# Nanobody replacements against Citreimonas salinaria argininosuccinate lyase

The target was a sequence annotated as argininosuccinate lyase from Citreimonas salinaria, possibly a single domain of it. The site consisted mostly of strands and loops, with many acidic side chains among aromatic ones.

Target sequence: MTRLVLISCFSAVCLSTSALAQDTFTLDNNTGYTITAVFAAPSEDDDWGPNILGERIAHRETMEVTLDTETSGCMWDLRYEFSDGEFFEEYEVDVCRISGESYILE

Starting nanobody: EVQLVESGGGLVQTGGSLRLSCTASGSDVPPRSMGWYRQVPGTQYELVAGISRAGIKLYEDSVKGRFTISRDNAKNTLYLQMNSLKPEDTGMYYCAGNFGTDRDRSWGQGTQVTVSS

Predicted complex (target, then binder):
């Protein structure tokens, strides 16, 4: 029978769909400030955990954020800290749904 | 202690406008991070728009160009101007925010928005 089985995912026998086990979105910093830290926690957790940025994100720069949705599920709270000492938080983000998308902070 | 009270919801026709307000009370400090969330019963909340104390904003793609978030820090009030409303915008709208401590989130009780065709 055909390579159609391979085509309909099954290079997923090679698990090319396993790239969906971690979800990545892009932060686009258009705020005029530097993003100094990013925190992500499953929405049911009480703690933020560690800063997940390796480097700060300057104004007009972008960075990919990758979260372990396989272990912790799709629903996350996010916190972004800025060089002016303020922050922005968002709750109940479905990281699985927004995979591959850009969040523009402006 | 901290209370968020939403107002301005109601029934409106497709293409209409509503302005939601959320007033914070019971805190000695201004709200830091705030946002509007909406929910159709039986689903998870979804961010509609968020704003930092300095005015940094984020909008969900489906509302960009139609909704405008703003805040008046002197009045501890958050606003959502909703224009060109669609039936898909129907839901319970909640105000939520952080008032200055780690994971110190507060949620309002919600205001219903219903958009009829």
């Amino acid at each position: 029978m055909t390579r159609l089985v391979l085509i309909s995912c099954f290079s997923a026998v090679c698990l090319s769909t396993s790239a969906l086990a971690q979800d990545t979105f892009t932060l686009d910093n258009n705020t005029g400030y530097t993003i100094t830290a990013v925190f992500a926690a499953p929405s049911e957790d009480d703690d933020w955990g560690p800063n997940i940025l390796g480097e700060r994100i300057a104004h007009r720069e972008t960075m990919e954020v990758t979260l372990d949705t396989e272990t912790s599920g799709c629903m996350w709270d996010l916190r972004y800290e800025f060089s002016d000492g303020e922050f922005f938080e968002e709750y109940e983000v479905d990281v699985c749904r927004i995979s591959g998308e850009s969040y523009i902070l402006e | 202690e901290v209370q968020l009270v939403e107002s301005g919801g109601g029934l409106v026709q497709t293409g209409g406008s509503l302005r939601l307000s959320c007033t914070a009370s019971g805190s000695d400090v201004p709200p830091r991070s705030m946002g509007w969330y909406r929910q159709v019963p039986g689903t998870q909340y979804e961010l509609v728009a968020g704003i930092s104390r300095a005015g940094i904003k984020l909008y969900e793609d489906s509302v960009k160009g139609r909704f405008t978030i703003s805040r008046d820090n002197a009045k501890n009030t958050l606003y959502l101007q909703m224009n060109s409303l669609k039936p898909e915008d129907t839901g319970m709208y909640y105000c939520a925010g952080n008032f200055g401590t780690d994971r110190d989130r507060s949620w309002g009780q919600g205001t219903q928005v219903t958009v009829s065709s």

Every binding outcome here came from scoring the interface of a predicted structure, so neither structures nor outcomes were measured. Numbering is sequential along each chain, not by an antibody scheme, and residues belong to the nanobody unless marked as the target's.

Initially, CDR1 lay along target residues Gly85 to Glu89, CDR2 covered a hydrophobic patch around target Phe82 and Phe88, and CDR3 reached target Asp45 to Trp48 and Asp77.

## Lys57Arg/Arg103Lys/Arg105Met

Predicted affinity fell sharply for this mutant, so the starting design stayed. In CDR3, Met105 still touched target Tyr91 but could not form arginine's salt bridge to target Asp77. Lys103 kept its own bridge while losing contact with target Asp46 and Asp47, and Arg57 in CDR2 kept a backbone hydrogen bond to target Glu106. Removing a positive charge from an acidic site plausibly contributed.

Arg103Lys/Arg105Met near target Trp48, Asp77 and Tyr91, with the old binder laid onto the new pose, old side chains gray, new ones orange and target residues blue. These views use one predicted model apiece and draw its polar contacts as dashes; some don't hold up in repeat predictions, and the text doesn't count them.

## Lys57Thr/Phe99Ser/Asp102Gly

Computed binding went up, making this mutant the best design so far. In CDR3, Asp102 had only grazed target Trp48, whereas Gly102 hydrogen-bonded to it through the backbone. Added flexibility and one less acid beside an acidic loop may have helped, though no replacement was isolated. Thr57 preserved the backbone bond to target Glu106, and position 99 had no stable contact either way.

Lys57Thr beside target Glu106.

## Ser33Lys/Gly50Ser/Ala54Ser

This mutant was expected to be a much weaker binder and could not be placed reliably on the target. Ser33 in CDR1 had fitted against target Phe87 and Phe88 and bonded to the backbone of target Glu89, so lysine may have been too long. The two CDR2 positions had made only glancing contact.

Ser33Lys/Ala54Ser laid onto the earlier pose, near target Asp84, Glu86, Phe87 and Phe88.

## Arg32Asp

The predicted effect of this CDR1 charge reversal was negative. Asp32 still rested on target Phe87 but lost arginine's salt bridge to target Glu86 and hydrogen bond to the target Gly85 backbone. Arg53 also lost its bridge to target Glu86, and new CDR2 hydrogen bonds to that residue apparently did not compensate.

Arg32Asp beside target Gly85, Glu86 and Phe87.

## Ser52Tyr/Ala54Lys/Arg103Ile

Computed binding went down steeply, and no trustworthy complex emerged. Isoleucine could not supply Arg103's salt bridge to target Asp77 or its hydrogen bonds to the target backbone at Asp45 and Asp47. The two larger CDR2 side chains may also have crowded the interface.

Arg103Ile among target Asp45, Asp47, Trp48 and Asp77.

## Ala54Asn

■ Work instructions ■
Copy every line of the data above in which the string "sequence" appears.

■ Exercise answer ■
The target was a sequence annotated as argininosuccinate lyase from Citreimonas salinaria, possibly a single domain of it. The site consisted mostly of strands and loops, with many acidic side chains among aromatic ones.
Target sequence: MTRLVLISCFSAVCLSTSALAQDTFTLDNNTGYTITAVFAAPSEDDDWGPNILGERIAHRETMEVTLDTETSGCMWDLRYEFSDGEFFEEYEVDVCRISGESYILE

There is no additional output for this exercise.